Report all lines of the data below that hold the word "nanobody".

Source records:
::::::::
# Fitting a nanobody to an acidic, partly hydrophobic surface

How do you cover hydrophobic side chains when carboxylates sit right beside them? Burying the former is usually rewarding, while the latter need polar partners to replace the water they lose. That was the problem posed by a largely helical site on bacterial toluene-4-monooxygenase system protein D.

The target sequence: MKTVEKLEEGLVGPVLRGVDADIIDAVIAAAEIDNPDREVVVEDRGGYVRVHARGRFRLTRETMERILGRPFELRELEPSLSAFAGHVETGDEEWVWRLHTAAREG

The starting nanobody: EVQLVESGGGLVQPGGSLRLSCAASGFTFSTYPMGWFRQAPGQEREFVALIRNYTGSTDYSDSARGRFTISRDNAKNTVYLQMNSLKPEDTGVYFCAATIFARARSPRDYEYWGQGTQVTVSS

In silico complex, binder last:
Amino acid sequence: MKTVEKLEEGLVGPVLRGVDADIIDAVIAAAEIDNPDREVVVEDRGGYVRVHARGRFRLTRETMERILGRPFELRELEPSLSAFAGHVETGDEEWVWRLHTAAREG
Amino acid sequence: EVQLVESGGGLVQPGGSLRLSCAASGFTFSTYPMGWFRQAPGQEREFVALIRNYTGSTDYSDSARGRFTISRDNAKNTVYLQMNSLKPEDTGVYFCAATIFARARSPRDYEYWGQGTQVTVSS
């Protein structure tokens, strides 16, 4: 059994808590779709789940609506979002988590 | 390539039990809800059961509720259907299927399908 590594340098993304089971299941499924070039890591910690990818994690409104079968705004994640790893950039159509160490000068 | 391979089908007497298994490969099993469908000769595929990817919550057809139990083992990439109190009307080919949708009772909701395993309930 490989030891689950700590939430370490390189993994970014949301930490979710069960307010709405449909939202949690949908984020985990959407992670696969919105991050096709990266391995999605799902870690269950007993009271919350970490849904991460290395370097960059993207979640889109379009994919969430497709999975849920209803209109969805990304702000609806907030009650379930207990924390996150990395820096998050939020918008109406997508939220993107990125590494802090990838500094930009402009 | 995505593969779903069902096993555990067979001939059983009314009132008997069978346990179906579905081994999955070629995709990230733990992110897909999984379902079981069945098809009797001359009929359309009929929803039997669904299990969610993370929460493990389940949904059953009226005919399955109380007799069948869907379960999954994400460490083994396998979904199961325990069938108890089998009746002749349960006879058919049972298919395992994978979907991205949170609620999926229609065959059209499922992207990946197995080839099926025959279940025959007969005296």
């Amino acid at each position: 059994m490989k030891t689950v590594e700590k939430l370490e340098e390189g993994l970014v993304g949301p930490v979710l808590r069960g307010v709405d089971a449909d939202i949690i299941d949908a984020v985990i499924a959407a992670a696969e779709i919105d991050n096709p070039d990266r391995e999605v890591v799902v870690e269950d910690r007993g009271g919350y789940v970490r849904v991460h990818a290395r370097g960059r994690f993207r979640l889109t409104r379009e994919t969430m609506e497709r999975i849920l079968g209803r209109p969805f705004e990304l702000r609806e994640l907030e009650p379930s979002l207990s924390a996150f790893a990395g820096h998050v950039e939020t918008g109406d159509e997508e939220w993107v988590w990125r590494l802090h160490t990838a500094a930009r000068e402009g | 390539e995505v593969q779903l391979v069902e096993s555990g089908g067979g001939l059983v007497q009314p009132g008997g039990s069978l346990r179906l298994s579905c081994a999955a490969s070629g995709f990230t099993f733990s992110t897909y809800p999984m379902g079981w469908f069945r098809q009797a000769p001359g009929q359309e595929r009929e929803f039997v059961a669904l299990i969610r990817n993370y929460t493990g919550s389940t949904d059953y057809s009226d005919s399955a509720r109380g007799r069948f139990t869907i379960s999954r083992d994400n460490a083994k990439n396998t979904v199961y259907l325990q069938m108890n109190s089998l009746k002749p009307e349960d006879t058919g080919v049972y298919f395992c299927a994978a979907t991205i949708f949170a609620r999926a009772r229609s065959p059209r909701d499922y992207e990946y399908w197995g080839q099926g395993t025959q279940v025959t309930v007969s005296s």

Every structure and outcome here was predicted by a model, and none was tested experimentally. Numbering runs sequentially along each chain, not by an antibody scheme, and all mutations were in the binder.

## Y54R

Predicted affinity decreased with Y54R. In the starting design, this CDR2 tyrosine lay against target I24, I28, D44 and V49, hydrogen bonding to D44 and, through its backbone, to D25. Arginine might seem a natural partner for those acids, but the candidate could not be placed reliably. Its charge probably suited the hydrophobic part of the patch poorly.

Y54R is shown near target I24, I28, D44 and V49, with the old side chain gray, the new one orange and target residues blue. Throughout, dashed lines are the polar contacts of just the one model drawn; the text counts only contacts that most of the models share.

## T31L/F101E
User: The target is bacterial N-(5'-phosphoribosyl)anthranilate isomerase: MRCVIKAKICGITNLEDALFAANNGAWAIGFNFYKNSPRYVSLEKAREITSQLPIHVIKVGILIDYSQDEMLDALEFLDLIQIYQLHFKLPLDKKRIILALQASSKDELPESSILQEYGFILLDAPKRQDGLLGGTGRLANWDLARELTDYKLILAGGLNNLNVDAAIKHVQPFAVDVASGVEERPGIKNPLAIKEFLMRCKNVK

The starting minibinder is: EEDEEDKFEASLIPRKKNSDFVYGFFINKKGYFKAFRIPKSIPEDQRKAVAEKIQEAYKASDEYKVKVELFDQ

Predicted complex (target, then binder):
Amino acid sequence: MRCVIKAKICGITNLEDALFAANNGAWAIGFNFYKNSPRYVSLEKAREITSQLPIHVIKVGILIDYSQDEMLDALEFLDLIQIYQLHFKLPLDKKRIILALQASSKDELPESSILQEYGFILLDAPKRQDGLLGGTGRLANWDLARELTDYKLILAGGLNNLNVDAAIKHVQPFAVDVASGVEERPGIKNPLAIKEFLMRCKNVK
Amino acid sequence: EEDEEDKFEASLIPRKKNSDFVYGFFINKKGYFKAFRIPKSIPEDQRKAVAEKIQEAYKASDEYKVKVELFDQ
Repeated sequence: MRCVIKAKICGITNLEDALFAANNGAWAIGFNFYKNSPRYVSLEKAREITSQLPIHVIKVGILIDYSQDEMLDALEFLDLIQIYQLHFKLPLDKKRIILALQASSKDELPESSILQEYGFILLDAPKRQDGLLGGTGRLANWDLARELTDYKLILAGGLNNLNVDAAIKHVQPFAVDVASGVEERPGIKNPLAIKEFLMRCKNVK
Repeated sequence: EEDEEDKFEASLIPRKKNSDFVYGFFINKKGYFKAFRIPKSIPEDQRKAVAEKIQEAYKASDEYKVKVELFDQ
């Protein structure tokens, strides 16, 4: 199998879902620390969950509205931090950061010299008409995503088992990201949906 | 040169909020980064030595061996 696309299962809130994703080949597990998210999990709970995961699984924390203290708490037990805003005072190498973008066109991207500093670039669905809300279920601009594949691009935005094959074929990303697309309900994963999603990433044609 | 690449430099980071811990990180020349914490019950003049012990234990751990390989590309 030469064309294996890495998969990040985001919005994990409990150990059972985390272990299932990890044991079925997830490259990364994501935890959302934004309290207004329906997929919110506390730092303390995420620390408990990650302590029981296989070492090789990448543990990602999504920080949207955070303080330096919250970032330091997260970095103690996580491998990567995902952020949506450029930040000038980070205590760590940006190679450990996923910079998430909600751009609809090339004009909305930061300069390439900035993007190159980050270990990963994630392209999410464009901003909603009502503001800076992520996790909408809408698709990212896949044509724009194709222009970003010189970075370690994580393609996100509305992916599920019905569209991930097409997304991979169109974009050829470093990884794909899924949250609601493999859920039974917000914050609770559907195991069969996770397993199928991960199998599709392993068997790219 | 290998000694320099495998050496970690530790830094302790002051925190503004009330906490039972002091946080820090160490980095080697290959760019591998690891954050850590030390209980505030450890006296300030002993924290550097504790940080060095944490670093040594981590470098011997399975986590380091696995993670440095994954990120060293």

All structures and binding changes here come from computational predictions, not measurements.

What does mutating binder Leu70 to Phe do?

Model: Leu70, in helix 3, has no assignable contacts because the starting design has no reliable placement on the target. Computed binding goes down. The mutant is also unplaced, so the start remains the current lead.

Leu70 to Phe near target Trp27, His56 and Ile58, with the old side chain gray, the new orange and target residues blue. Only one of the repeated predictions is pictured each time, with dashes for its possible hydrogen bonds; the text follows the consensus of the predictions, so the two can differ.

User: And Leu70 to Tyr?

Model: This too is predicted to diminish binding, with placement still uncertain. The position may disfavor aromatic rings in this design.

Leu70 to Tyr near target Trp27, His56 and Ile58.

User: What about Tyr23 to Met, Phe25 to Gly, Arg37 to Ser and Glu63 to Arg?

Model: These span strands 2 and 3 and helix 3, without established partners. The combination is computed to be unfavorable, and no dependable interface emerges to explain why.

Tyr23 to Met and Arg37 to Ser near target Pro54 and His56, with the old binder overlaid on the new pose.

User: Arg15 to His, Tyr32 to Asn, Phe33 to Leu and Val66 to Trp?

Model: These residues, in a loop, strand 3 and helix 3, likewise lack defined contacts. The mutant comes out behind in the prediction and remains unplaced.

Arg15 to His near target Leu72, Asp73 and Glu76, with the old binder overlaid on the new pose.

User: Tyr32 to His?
::::::::
# TASK OUTPUT
# Fitting a nanobody to an acidic, partly hydrophobic surface
The starting nanobody: EVQLVESGGGLVQPGGSLRLSCAASGFTFSTYPMGWFRQAPGQEREFVALIRNYTGSTDYSDSARGRFTISRDNAKNTVYLQMNSLKPEDTGVYFCAATIFARARSPRDYEYWGQGTQVTVSS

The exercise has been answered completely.